Oyuncu, masasındaki birkaç veri ile uğraşırken, Duygusuz ve İsimsiz uzlaşamadıkları bir konu hakkında oldukça hararetli bir tartışmanın içerisindeydiler. Açık pencereden üzerilerine vuran gün ışığı, üç adamın da karanlık taraflarını aydınlığa kavuştursa da asla ürkünç görüntülerine leke düşürmemişti. Kaşları çatık, önündeki kağıtlara bakan Oyuncu, başını kaldırıp kendilerine baktığında bile fikirleri değişmemişti.

Kapıdan tarafta duran genç, Hannah'tı. Hemen yanında Mehir ve Nolan yer ediniyordu. Nolan'ı takip eden sırada ise Doris, Poyraz, Kira ve Ian bulunuyordu. Kendilerinden ve ne diyeceklerinden haberi olmayan gençler, kararsız bakışlarla bir süre daha eğitmenlerine bakarak yutkundukları vakit, bu döngüye sinirlenen Duygusuz çıkışmıştı. Zaten sinirlenmediği bir an olsa şaşırılırdı.

"Ne diyeceksiniz deyin. Sizi bekleyemem."

Kendisine sinirle bakan kahverengi gözlere, tezat bir gıcıklıkla baktı, Mehir. Yeşil gözleri, Duygusuz'un pelerinine bakarken aşağılar nitelikteydi. Dudaklarında oynamayan mimikler, düzlükle çizilmişti. Koyu kumral saçlarının bir açık tonuna sahip saçları incelemeyi bırakıp ağzını açtığında ise tüm bakışmalar son bulmuştu.

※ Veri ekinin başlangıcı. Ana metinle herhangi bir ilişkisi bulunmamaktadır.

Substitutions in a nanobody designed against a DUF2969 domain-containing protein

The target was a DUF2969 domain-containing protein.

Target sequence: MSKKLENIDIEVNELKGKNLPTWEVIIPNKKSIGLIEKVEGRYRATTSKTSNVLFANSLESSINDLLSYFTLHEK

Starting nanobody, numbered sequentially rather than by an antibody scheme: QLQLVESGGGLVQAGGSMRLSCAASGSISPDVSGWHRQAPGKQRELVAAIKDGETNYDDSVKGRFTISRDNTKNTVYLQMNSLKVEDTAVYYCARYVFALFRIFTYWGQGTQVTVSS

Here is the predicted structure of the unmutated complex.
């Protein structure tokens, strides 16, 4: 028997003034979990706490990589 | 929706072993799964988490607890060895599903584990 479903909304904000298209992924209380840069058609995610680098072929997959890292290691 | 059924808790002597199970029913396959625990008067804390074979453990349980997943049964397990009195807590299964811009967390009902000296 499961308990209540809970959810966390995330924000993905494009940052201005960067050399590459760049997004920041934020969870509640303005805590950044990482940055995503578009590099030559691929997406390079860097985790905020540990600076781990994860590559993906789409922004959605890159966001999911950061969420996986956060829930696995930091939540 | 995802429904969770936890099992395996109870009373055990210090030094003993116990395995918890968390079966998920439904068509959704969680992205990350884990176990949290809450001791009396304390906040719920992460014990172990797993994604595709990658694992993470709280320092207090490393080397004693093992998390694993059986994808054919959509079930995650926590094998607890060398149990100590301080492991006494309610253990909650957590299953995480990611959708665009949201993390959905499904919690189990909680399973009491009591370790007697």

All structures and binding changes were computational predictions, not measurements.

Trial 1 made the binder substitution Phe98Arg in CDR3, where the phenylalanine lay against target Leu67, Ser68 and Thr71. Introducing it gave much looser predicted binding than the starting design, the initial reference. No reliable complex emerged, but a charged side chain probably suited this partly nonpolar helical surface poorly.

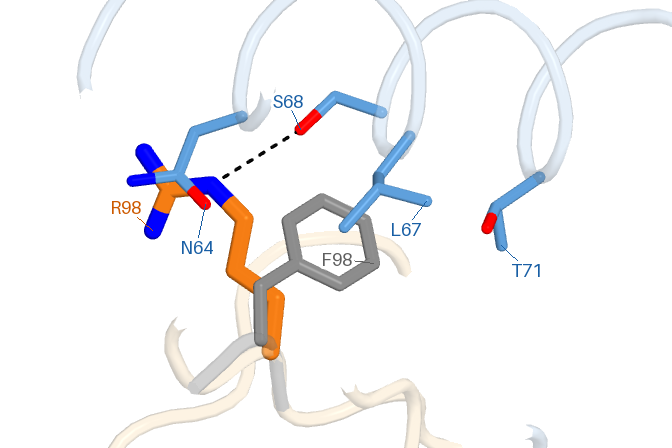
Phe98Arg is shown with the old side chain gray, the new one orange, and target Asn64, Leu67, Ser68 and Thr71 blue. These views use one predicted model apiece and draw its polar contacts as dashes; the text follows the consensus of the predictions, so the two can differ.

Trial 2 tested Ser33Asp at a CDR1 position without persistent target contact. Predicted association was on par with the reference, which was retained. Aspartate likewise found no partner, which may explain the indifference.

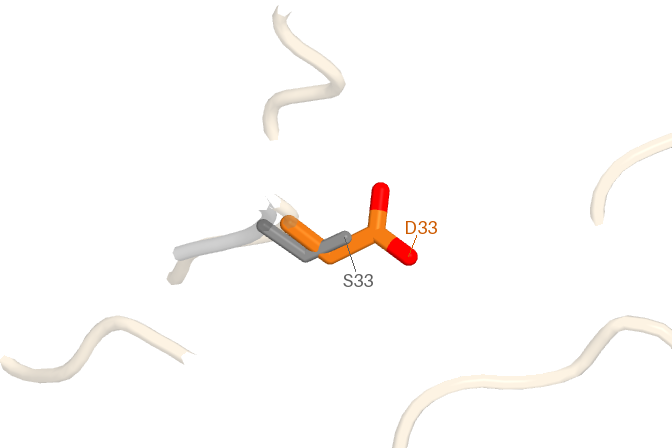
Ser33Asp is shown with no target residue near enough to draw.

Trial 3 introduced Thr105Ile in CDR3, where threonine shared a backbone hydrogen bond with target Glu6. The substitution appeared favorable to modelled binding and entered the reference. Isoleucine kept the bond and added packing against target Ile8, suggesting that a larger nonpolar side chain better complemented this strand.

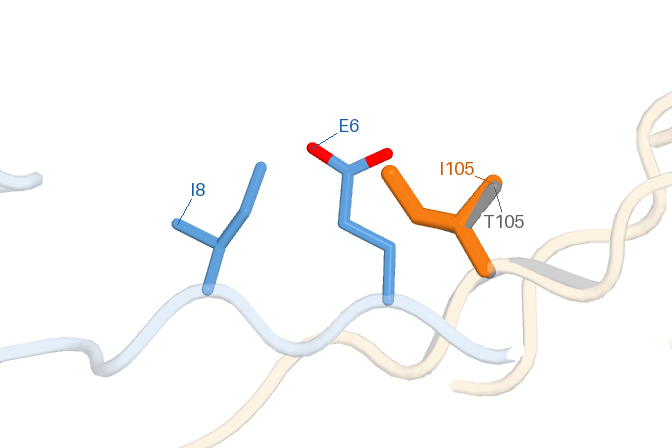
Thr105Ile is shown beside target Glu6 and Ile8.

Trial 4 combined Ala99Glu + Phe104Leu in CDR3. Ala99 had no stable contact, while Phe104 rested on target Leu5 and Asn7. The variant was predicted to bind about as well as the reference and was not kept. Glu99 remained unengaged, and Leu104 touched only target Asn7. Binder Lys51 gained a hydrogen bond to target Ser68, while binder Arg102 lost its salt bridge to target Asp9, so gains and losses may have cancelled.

"Sizi meşgul etmek gibi bir niyetim yok. İnanın, şu anki durumum sadece benim irademe kalsa, bu konuyu tartışıyor bile olmazdık. Fakat işler rotadan çıktı. Artık yönlendiremiyorum. Sizden tek istediğim, hiçbir şey söylemeden beni dinlemeniz. Belki peri masalı gelebilir, inanmak istemeyebilirsiniz. Anlarım çünkü anlatacaklarım normal şeyler değil. Ama lütfen. Lütfen sözümü kesmeden dinleyin."

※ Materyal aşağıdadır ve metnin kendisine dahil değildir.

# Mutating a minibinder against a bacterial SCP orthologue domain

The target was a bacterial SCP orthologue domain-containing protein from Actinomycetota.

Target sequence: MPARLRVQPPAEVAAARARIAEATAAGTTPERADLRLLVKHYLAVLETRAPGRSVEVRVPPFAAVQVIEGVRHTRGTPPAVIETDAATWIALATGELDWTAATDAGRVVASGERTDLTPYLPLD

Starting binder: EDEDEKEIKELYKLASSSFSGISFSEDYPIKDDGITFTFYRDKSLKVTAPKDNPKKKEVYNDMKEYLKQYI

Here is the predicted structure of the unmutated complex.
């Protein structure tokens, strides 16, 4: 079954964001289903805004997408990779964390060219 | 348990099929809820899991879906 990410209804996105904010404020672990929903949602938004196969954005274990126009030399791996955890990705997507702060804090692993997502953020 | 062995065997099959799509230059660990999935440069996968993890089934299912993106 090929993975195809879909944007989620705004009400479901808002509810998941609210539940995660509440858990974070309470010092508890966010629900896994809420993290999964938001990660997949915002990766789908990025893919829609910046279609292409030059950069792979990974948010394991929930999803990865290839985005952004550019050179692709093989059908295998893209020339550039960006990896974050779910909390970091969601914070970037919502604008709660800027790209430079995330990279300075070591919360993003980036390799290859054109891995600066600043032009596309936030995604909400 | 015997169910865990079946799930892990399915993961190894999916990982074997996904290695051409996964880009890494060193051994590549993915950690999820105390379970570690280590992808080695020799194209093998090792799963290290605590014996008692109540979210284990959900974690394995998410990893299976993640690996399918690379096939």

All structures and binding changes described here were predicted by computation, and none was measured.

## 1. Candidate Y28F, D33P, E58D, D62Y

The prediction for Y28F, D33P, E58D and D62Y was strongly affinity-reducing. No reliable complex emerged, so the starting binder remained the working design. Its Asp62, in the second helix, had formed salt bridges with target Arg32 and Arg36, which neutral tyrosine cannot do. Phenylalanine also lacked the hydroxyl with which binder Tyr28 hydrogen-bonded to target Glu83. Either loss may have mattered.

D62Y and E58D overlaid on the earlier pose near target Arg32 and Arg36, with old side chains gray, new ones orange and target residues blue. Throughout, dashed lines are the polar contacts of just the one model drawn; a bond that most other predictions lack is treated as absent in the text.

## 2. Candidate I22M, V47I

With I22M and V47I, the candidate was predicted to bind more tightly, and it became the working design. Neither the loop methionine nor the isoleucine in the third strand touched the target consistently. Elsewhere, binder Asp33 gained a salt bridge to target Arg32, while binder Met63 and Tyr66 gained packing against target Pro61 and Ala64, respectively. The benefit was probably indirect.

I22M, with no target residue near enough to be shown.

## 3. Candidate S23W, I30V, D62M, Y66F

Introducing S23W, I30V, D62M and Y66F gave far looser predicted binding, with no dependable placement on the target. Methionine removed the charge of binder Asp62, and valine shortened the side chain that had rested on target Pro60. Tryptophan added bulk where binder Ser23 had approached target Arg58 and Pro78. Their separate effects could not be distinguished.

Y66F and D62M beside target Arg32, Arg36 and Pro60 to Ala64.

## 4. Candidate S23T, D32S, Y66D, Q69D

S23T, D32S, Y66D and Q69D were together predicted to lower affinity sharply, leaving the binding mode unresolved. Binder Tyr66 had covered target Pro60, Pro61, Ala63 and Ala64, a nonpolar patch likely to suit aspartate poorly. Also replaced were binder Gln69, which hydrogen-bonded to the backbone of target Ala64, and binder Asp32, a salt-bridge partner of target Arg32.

Emir verir tonda ancak nazik cümleler ile eğitmenleri ikna etmeye çalışan Mehir'e soğukkanlılıkla bakıyordu arkadaşları. Biraz sonra odadan bile kovulabilirlerdi çünkü inanılması güç şeylerdi yaşadıkları, yaşatacakları. Bu yüzden sessiz kalıp Mehir'i beklediler. Bu yükün altından kalkabilecek tek kişi oydu.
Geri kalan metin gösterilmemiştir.